• Work task:
Output exactly, and only, the lines below from the one with "A: No, it is" down to the one with "A12L with target Ala17, Thr20 and Leu21.". Include both end lines and no pictures.

• Excerpted data:
=== Begin Enclosure ===

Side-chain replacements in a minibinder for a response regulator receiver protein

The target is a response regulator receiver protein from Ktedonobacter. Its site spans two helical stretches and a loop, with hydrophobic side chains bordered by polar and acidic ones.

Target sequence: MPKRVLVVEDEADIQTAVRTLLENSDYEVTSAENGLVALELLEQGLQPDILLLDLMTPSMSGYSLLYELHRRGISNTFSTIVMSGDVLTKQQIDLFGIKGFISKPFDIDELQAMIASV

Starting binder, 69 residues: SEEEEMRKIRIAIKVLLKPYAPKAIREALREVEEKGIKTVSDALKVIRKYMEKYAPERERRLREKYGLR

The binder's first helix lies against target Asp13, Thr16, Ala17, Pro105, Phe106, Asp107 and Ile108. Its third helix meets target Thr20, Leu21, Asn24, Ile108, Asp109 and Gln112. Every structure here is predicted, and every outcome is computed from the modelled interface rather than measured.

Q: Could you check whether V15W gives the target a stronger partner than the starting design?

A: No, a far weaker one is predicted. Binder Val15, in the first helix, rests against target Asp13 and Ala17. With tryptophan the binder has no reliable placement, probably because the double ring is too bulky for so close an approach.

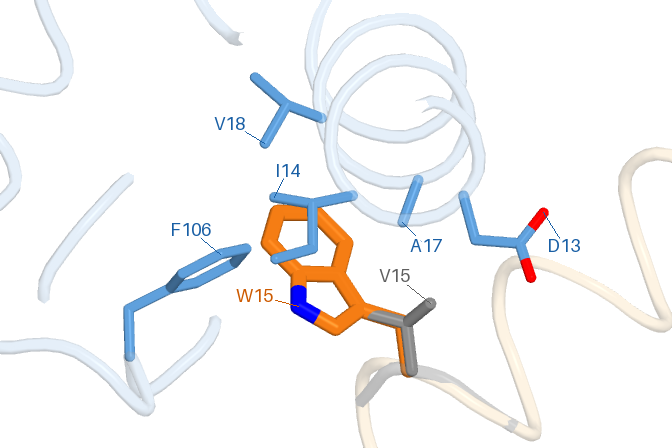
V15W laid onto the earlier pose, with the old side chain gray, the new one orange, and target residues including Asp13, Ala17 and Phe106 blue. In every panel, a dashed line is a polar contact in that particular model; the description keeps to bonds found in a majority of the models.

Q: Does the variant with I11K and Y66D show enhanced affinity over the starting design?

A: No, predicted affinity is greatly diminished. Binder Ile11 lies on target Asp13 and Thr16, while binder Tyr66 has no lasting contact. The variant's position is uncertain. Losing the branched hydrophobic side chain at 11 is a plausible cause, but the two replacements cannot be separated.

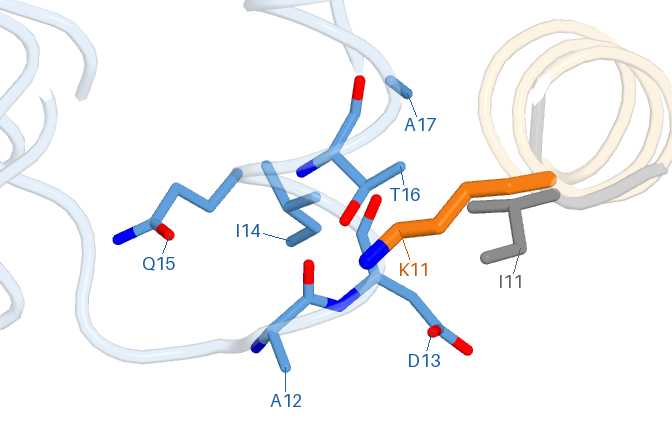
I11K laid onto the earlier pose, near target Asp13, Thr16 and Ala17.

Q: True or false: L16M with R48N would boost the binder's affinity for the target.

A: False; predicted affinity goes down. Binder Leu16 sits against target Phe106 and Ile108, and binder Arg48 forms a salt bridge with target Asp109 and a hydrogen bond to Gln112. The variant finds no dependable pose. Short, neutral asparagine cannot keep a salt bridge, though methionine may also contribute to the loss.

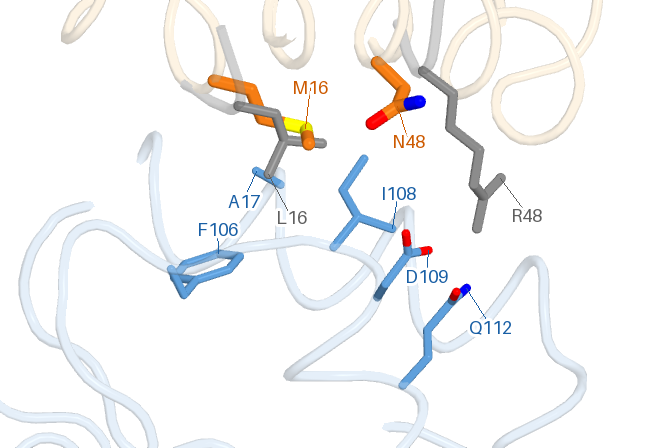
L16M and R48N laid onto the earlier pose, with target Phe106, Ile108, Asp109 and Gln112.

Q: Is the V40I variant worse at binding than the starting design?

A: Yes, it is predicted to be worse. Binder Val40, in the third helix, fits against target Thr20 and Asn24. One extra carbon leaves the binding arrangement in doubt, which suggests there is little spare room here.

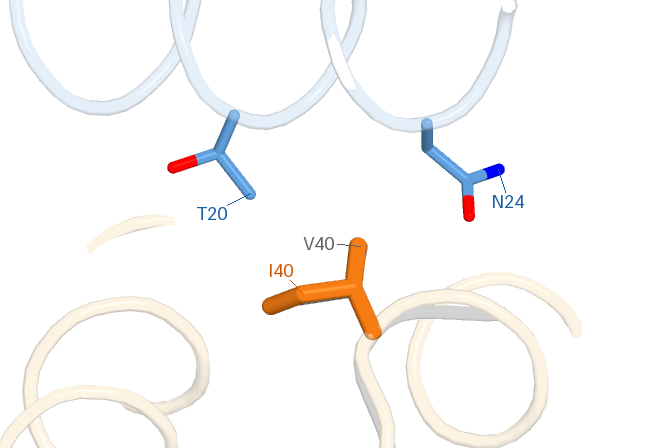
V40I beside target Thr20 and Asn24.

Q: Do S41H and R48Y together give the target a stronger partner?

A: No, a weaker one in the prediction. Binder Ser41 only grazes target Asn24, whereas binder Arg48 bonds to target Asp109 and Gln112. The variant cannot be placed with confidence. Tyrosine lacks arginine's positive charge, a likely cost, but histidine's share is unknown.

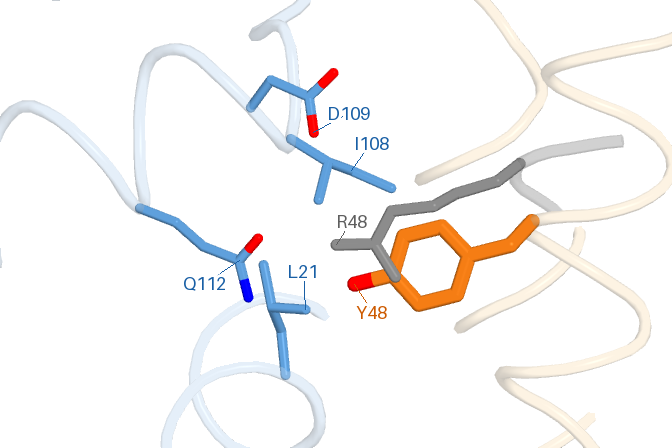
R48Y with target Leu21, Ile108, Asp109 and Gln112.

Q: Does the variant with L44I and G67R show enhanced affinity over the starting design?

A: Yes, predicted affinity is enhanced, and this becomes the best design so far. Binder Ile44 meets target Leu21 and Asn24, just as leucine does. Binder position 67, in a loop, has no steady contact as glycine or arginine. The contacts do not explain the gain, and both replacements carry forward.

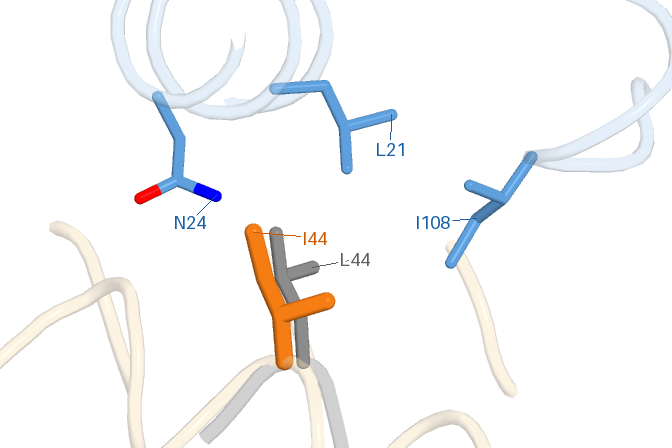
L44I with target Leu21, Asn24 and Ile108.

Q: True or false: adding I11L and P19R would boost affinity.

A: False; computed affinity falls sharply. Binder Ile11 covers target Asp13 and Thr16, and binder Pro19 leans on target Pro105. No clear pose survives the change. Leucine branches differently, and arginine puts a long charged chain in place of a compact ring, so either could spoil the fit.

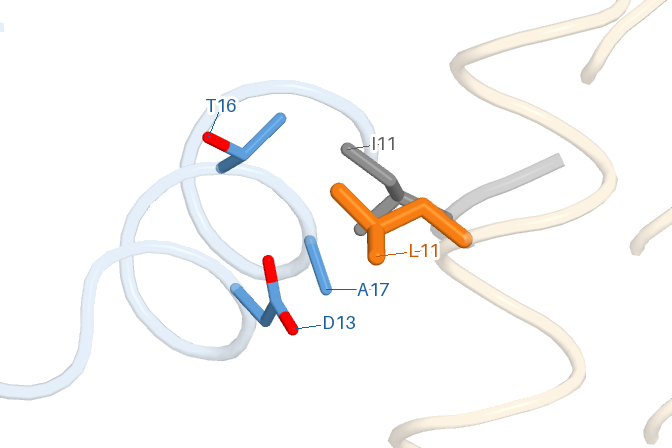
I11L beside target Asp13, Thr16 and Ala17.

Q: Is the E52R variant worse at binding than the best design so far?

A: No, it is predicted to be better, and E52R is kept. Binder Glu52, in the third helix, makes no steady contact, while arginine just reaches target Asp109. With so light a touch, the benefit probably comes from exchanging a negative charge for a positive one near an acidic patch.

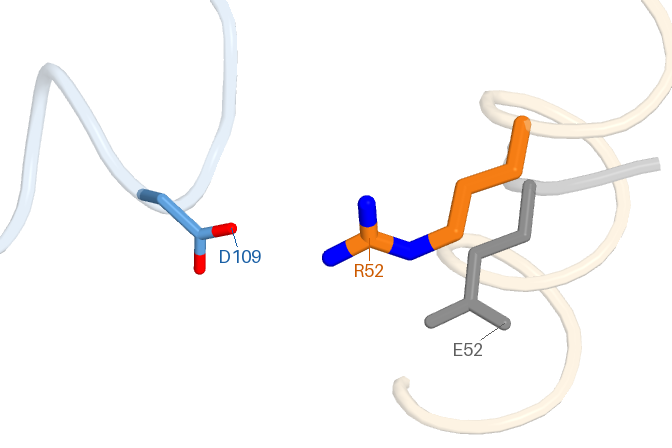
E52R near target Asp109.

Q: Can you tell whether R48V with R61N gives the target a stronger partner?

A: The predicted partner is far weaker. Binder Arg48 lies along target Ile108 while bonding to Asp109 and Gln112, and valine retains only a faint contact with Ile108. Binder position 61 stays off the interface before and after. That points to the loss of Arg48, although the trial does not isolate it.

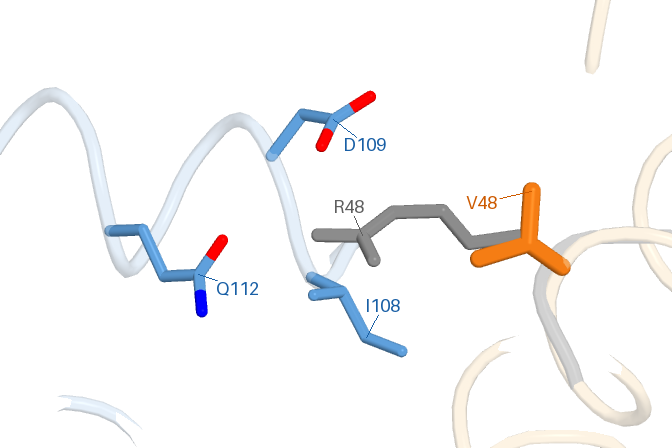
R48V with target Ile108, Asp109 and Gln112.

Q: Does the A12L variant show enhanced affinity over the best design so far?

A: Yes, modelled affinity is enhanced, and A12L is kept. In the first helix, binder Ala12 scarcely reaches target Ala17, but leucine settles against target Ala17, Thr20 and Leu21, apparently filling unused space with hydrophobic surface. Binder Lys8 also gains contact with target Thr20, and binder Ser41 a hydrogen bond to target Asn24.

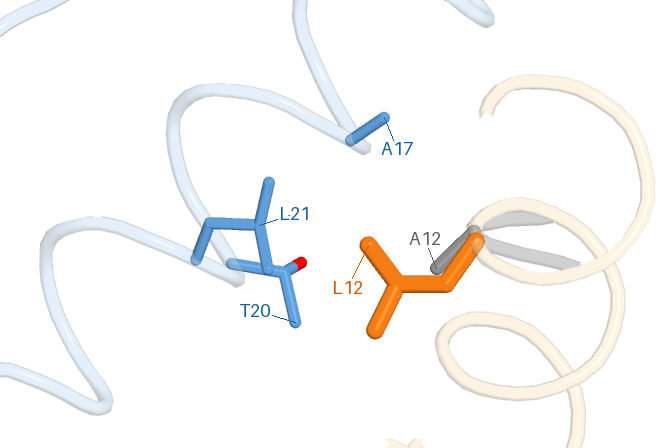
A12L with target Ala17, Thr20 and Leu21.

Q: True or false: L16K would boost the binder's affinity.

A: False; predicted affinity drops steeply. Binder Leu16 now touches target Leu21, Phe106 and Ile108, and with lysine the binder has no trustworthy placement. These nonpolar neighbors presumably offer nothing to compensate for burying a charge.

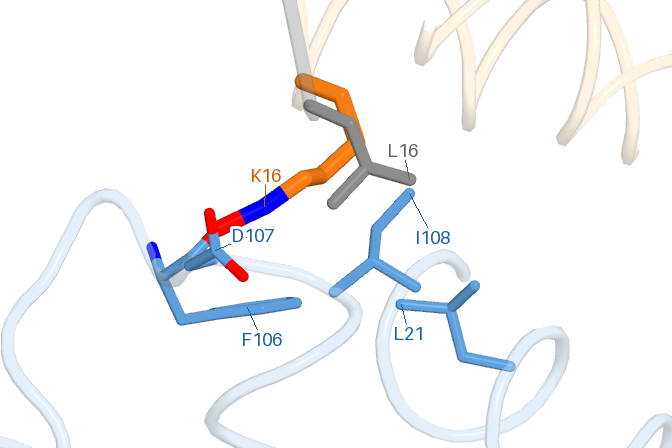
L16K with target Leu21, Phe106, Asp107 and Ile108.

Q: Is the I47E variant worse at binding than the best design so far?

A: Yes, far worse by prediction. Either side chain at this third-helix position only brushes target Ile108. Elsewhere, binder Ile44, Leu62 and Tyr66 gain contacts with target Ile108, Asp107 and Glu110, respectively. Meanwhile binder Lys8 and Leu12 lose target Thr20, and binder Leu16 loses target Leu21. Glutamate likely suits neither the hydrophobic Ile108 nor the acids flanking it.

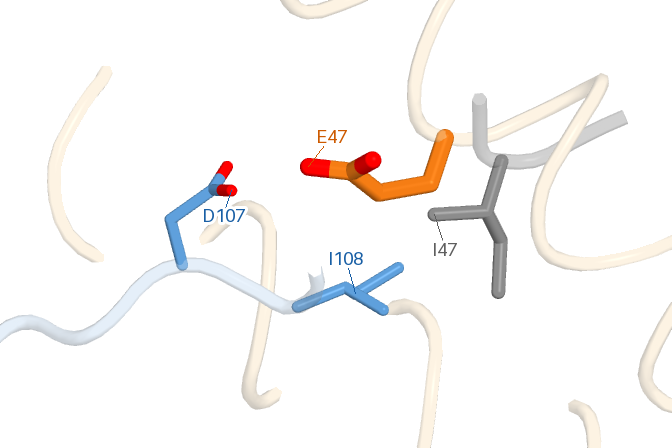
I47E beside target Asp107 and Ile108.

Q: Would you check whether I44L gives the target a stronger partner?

=== End Enclosure ===

• The completed task:
A: No, it is predicted to be better, and E52R is kept. Binder Glu52, in the third helix, makes no steady contact, while arginine just reaches target Asp109. With so light a touch, the benefit probably comes from exchanging a negative charge for a positive one near an acidic patch.

E52R near target Asp109.

Q: Can you tell whether R48V with R61N gives the target a stronger partner?

A: The predicted partner is far weaker. Binder Arg48 lies along target Ile108 while bonding to Asp109 and Gln112, and valine retains only a faint contact with Ile108. Binder position 61 stays off the interface before and after. That points to the loss of Arg48, although the trial does not isolate it.

R48V with target Ile108, Asp109 and Gln112.

Q: Does the A12L variant show enhanced affinity over the best design so far?

A: Yes, modelled affinity is enhanced, and A12L is kept. In the first helix, binder Ala12 scarcely reaches target Ala17, but leucine settles against target Ala17, Thr20 and Leu21, apparently filling unused space with hydrophobic surface. Binder Lys8 also gains contact with target Thr20, and binder Ser41 a hydrogen bond to target Asn24.

A12L with target Ala17, Thr20 and Leu21.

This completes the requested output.